梅落趴在床上,低头信着嘴说,全然没看见七少满脸的尴尬模样,更没注意到他眼中强压住的爆笑。而躲在另一处听的明明白白的随伤风更是忍笑忍到肚子疼。要不是要替七少把风,他早就跑到安全的地方去狂笑一通了!
“啊,还有,七少,你能不能把我带出宫去啊?这地方我呆腻了!”梅落又想起这件总是因为这样那样的情况而频频忘记的事情,忙扭过头对七少央求。
“怎么这么快就腻了?我记得你不是最喜欢美人的么?楼里的人不知道蛤蟆是四条腿的有,可没人不知道因为喜欢美人屡屡执行任务失败的你!”七少打趣道。
梅落老脸一红,随即道:“爱美是人的天性,虽然我是个女的,可也不妨碍我欣赏美人啊!美人如花,美人如画,爱美赏美惜美才是真正的君子,这个道理你知道不?”
“强词夺理。
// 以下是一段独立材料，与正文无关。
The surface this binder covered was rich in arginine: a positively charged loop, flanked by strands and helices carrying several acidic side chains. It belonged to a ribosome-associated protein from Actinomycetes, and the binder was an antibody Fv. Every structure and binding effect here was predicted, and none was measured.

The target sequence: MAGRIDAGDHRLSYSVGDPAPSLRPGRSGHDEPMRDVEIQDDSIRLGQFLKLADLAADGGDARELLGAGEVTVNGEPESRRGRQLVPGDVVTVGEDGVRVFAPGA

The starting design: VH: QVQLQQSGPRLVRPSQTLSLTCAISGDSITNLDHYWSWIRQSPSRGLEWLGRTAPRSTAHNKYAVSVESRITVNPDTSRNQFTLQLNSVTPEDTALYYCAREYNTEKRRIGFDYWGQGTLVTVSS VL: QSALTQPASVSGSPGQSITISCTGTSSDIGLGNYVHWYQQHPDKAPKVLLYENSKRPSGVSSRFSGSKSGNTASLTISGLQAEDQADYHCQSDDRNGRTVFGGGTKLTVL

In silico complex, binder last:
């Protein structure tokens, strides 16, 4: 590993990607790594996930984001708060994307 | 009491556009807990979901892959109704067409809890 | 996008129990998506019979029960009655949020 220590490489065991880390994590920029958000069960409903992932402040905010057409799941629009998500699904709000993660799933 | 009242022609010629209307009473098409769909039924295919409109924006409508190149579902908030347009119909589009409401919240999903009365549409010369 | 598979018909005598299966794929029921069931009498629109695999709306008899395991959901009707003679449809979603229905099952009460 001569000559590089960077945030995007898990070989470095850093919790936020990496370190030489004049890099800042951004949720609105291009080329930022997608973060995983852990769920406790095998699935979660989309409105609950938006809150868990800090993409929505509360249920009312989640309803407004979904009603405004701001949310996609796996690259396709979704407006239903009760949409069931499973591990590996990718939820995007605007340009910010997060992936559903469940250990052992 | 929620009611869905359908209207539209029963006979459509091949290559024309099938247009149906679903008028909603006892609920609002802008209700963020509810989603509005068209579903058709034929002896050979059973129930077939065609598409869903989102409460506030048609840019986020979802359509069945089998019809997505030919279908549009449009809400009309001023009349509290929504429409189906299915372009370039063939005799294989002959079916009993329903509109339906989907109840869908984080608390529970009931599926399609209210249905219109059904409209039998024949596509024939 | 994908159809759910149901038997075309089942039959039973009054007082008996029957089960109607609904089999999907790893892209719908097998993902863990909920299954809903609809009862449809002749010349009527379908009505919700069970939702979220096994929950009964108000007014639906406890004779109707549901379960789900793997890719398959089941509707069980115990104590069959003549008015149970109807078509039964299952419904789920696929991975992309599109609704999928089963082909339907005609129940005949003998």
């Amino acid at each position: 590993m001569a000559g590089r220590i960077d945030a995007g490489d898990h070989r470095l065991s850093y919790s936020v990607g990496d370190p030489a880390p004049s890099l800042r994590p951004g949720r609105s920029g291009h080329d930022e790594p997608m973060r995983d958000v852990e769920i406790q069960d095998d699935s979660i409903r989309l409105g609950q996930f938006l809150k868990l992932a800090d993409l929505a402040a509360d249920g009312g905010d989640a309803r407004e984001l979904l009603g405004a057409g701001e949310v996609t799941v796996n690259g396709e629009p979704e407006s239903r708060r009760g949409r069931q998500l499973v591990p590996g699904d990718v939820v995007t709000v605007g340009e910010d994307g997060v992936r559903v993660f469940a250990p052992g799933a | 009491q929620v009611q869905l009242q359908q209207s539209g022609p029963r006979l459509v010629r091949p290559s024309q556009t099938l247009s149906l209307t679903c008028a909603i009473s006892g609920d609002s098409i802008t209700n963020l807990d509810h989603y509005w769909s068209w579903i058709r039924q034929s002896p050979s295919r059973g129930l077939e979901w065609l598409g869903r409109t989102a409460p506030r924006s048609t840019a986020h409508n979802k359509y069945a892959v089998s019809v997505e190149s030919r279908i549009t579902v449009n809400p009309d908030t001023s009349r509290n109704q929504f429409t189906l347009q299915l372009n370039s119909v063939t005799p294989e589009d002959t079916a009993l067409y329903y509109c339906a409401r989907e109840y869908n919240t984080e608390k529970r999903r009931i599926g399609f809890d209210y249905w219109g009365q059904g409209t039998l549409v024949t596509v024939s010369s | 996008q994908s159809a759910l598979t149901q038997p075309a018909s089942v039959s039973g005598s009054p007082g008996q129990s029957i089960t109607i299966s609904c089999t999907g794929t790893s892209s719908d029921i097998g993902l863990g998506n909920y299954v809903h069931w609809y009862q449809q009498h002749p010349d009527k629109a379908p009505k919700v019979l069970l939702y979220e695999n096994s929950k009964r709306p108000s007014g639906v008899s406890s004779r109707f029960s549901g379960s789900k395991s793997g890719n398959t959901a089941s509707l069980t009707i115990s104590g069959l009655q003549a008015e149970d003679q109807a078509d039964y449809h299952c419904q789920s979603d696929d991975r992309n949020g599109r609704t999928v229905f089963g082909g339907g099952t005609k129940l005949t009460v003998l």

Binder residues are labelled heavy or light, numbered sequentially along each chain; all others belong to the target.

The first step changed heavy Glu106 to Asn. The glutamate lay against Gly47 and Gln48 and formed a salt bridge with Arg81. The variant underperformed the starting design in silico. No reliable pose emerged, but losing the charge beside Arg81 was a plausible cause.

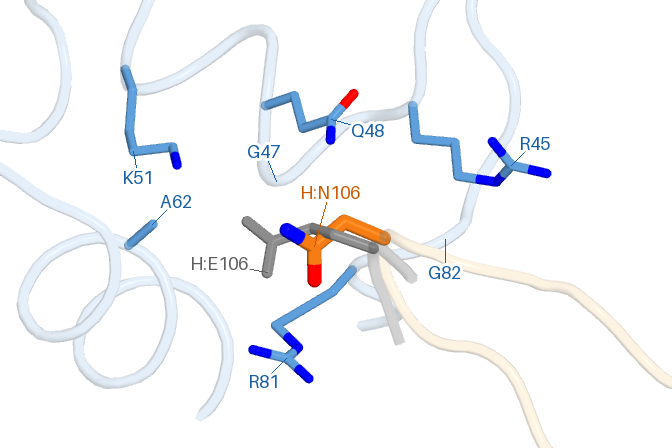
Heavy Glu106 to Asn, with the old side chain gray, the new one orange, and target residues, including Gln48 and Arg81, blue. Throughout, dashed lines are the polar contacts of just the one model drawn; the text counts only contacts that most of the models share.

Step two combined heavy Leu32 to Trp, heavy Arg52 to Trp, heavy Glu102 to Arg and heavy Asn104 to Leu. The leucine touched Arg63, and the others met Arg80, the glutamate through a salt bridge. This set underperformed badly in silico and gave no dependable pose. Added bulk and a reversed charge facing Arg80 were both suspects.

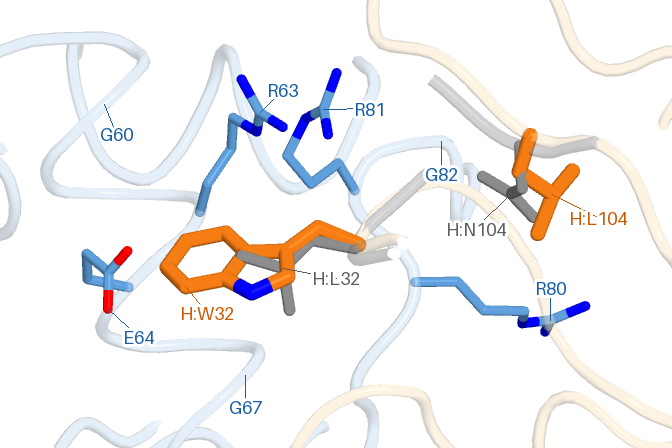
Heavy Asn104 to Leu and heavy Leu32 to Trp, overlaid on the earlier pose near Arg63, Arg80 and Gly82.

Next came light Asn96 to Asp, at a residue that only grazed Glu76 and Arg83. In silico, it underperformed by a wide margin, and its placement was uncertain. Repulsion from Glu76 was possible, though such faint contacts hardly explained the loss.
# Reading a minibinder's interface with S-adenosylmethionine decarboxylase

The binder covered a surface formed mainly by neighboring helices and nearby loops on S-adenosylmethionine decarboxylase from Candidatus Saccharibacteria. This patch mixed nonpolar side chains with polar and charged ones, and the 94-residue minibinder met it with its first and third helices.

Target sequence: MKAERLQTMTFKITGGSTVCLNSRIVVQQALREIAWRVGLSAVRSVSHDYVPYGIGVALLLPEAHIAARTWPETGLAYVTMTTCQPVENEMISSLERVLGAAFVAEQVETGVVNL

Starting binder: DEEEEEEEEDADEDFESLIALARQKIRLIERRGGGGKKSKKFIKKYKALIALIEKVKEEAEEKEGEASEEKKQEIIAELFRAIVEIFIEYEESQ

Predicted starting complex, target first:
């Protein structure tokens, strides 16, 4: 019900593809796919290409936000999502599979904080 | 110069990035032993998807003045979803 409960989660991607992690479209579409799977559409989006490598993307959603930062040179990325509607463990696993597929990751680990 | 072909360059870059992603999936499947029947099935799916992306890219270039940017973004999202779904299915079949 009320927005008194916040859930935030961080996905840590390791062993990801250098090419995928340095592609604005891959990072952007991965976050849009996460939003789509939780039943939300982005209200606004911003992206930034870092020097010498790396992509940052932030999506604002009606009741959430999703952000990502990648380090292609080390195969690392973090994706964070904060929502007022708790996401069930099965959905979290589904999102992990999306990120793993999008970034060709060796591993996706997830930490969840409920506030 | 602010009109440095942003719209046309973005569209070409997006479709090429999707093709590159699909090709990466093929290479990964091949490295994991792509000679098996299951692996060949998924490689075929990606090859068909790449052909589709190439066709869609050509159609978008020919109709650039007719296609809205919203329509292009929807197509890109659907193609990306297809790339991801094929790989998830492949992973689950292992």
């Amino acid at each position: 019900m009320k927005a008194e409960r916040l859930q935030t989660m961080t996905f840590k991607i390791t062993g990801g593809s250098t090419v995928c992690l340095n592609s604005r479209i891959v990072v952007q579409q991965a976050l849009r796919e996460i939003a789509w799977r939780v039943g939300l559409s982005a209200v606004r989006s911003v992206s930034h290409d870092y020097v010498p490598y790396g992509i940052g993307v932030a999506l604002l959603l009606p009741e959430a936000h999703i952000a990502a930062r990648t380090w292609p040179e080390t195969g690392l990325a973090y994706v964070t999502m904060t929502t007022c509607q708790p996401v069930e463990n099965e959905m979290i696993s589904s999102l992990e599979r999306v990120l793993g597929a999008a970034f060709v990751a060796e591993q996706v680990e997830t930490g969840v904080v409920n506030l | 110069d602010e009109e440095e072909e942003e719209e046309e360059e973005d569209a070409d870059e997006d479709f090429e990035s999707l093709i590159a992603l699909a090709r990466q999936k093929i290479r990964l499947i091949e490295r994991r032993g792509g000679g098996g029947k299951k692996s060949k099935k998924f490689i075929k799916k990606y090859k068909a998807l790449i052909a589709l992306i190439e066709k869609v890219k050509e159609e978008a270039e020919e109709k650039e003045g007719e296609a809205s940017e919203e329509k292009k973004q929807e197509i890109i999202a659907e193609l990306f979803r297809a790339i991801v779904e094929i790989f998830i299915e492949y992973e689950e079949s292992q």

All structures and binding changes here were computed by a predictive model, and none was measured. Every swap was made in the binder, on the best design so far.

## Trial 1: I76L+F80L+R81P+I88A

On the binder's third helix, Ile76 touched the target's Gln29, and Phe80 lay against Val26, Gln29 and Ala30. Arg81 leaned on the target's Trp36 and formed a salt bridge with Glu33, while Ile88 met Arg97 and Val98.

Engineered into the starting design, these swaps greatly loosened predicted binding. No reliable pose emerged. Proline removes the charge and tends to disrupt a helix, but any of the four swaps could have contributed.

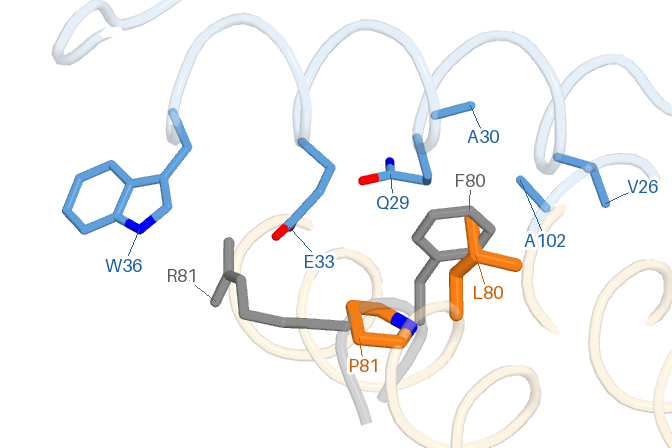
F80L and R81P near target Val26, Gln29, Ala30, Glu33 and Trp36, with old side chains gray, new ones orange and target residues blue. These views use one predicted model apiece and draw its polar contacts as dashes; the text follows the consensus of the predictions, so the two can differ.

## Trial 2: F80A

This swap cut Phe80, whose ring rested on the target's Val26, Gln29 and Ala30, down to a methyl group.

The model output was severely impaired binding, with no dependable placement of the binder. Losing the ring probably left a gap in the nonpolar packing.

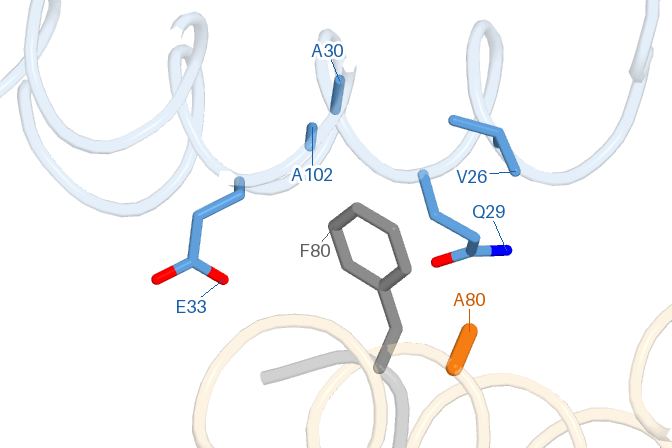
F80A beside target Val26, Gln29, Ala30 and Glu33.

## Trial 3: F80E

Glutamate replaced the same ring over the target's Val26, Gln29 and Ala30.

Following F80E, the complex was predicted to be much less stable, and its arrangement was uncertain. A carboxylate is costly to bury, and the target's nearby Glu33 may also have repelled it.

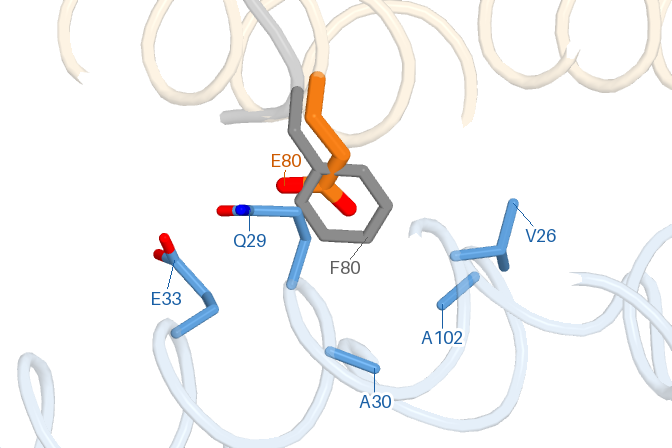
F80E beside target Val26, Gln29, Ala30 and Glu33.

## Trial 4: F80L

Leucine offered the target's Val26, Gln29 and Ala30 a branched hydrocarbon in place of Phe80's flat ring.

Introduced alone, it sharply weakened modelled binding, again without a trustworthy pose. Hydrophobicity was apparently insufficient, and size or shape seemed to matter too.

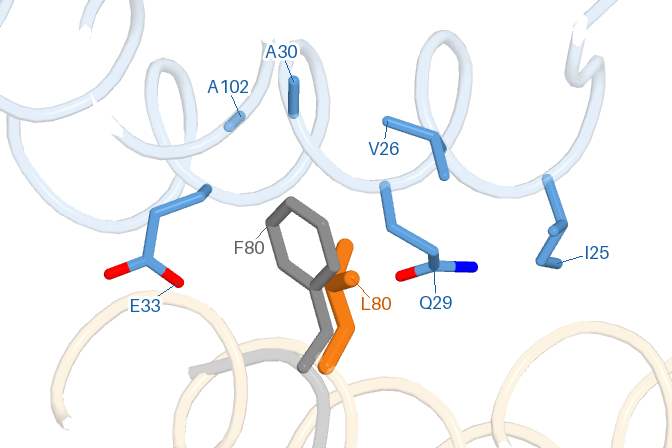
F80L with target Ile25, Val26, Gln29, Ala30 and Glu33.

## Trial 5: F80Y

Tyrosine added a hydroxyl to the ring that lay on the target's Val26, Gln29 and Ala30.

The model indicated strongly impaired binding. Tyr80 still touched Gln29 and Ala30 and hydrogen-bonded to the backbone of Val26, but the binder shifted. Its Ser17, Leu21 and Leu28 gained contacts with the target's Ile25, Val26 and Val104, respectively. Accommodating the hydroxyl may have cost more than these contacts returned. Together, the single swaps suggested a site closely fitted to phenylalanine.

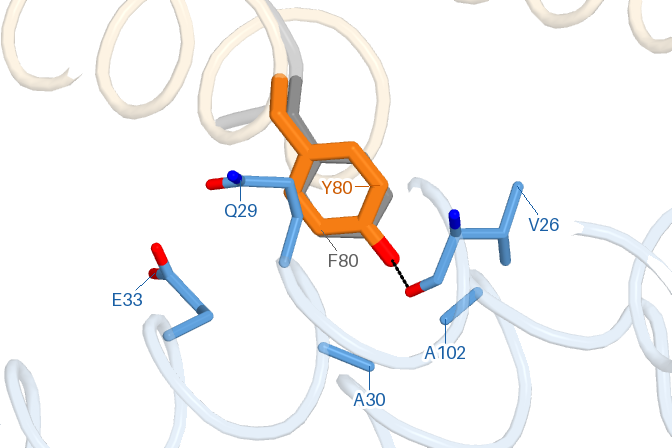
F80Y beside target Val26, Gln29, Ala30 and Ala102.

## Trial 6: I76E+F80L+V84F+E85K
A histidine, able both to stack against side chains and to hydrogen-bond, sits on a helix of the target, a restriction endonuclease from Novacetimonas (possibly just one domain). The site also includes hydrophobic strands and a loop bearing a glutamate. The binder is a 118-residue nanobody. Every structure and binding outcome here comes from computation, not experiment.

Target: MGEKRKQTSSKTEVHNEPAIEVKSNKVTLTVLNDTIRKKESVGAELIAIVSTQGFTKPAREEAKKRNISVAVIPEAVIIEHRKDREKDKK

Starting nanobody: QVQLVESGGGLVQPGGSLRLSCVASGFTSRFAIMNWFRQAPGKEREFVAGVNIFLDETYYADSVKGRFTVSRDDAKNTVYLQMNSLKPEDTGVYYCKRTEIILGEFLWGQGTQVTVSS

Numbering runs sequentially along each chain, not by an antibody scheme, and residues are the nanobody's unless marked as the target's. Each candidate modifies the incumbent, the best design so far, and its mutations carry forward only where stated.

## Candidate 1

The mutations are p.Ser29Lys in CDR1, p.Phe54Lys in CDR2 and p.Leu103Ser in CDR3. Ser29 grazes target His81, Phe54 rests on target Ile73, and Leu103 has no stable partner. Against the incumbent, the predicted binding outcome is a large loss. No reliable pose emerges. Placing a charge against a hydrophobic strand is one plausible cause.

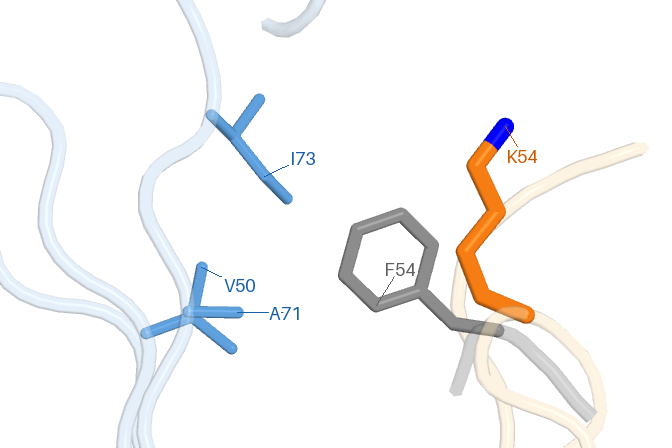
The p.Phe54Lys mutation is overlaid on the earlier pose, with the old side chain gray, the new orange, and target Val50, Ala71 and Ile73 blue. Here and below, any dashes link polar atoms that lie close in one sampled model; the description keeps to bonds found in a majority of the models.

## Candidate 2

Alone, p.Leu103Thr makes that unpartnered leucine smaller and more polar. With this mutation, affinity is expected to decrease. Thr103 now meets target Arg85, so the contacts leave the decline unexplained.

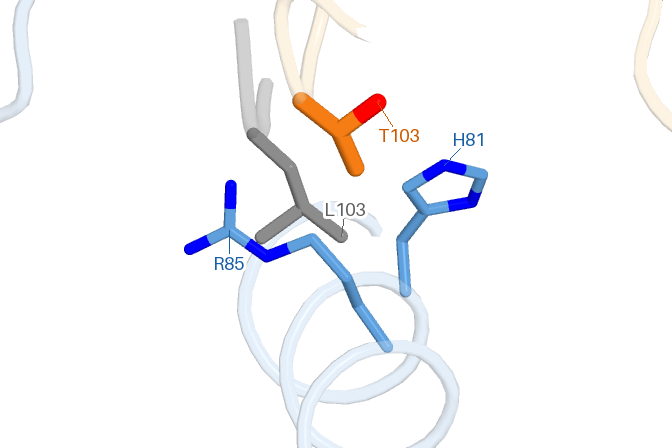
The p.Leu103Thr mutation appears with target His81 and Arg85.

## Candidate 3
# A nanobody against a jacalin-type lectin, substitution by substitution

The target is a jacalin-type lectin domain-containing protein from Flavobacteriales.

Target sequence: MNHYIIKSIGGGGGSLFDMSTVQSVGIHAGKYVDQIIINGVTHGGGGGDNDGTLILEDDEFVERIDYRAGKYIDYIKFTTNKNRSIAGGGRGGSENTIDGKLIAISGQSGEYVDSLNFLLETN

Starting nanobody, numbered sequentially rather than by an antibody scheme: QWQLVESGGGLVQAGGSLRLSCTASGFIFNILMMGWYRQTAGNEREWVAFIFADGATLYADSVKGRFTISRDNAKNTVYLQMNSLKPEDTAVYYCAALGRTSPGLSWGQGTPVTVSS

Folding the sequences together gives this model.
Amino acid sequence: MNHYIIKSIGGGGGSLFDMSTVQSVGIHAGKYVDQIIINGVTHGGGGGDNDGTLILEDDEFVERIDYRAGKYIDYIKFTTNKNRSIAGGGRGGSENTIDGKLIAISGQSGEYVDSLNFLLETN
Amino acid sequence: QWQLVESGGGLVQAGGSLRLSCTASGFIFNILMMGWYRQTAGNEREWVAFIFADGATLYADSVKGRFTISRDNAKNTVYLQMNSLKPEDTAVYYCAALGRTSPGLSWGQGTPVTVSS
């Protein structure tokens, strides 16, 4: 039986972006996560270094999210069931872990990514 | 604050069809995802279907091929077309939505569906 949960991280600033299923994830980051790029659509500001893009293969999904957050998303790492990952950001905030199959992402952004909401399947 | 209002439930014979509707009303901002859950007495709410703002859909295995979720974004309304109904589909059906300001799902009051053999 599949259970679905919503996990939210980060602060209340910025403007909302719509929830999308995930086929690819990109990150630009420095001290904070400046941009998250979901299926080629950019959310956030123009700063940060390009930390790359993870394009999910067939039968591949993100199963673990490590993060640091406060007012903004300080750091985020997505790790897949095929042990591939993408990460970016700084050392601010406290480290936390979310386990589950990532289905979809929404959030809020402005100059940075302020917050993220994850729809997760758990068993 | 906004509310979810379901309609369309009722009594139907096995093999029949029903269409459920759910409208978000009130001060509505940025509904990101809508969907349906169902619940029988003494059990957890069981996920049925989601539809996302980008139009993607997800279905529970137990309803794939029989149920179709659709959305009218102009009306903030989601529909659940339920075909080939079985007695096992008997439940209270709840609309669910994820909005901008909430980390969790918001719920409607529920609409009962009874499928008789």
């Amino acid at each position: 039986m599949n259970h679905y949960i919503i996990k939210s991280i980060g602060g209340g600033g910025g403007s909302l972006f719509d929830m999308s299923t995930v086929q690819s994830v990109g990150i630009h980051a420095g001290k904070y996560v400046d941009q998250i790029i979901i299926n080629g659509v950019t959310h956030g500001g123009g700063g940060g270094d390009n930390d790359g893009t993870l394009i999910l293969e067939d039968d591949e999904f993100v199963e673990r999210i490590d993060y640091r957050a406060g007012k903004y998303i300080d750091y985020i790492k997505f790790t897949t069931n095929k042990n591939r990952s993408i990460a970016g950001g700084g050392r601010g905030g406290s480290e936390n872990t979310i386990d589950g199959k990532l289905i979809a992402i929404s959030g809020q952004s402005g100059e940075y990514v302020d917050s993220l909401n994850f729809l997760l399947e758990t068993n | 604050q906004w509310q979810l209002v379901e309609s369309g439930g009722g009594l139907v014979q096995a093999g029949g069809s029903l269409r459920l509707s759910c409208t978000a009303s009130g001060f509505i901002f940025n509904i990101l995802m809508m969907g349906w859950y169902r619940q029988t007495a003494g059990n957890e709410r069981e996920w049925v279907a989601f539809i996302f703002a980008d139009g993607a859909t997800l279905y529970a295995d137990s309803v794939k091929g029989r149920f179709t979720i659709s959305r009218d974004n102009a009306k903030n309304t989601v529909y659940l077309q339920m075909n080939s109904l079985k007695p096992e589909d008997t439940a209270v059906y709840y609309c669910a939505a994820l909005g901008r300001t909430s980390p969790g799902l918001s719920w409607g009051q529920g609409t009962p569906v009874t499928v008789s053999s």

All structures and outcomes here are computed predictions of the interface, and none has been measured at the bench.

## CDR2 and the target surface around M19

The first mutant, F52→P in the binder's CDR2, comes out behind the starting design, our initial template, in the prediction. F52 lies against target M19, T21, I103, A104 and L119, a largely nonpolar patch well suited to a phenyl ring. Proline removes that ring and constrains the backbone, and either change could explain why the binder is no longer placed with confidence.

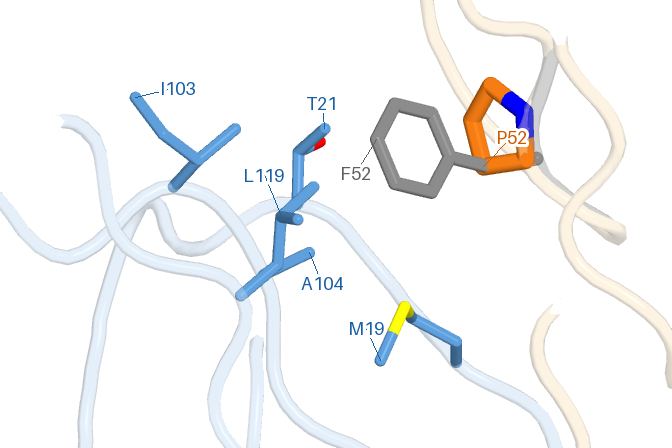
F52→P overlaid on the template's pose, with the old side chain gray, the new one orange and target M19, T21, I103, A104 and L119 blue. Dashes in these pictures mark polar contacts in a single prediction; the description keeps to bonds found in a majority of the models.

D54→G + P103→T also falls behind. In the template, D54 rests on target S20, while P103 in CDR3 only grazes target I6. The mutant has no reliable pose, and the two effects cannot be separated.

”七少伸指刮了下她的鼻子,带着自己都没发现的宠溺。
梅落急忙护住自己娇俏的鼻梁,对着七少猛翻白眼:“又刮!都要给你刮塌掉了!”一边在心里唾弃七少:真是的,每次都是这样,人家又不是三岁娃娃萌妹子,能不能换个新鲜的?大哥,大大哥!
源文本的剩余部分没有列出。